Depth10= stage[10,:] - elev
So Depth10 will contain the depth values at the 10th output step, with coordinates corresponding to x & y. If you find the index of the coordinate you want in the x,y vectors (e.g. by calculating the distance of all points from the point you want and finding the index of the minimum), then you can extract the depth there.
If i want to break a wall of dam, during simulation how can i do it. If i know the dimension (height, length, width) of that wall.
If you want the dam to break at the very start of the simulation, then you can just define the initial stage as though the dam were present, but ignore the dam in the underlying topography - the shallow water equations will do the rest. This is typically what people do when computing idealised 'dam break' solutions to the shallow water equations.
To actually have a dam for a time, and then remove it, would be more complex - I can't suggest an easy method. The idea would be to figure out how to redefine the topography mid-simulation (should be doable, but would probably require a good knowledge of the code).
Hope this helps,
Gareth.
Gareth Davies
Hydrodynamic Modeller
Regional Risk Section,
International Group
Geoscience Australia.
Ph: (02) 6249 9655
From: rajesh tailor [mailto:tai...@gm...]

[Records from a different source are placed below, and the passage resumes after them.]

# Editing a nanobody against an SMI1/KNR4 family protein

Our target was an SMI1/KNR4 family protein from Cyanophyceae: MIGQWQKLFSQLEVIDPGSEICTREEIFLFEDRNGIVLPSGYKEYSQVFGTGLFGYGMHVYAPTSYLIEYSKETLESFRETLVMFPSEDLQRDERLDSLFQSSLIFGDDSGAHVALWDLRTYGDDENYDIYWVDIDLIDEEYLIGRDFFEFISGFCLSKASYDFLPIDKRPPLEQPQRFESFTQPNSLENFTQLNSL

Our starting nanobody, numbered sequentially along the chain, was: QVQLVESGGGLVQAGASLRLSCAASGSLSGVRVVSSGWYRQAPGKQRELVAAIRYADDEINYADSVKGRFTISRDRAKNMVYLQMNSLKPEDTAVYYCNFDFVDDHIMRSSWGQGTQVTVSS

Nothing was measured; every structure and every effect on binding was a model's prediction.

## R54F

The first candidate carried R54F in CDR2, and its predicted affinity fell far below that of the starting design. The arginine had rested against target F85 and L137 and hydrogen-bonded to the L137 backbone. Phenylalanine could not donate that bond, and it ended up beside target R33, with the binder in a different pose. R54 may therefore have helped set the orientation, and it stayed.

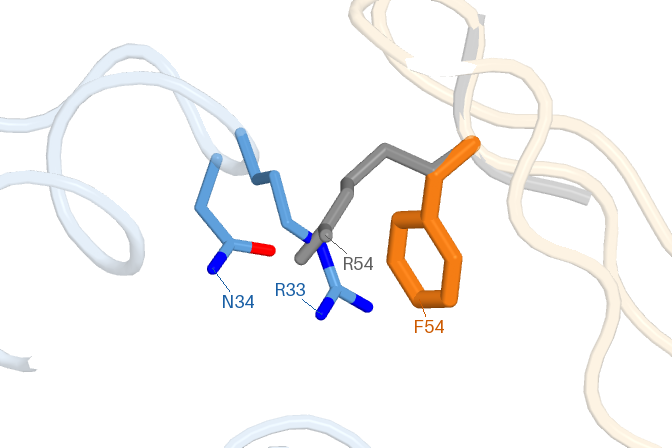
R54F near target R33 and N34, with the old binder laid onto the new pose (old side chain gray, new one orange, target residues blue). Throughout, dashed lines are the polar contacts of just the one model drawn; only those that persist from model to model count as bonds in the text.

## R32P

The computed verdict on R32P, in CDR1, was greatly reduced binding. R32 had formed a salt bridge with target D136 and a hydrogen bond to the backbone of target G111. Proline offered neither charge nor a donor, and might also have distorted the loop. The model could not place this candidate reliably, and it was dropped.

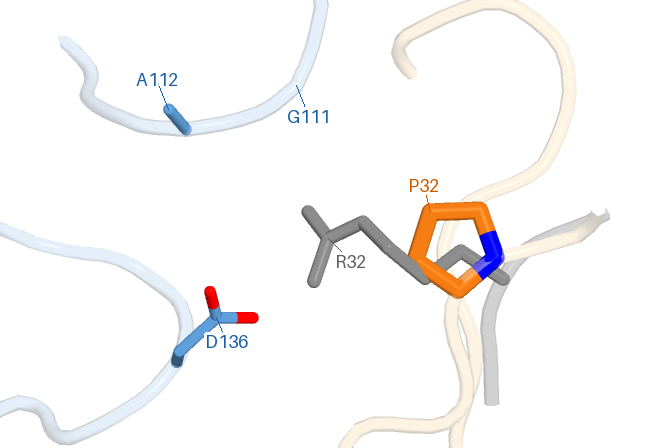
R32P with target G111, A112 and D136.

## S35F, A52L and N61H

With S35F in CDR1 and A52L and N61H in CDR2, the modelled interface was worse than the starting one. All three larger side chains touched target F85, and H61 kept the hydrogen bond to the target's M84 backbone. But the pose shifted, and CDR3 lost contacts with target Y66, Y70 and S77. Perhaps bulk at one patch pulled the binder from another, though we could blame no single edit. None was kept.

Sent: Tuesday, 4 October 2011 4:35 PM
To: anu...@li...
Subject: [Anuga-user] quries related to anuga
Hi All,
I am using anuga in my project for simulation.
Can anyone help me regarding question i have....
I am a programmer and dont know anything which is related to geography.
I am using DEM data to generate mesh topography using create_domain_from_regions() function to create domain.
1. How to differentiate a particular region from domain like flood water source with a finite volume of water at starting time of simulation with a specified stage, village.
2. Speed of water is automatically set by ANUGA. Is ANUGA library considering atmospheric pressure, elevation of water source, gravity, volume of water discharge from lake and other physical quantities which can affect the speed.
3. How to release a specified amount of volume from a specified flood water source ?
4. What does it mean by inner polygon, interior regions, interior holes, file_function and use of these terms ?
5. How to get quantities such as depth at any particular point/polygon after simulation from .sww files ?
I got maximum inundation location and elevation of that location using get_maximum_inundation_location() and get_maximum_inundation_elevation() functions.
If i want to break a wall of dam, during simulation how can i do it. If i know the dimension (height, length, width) of that wall.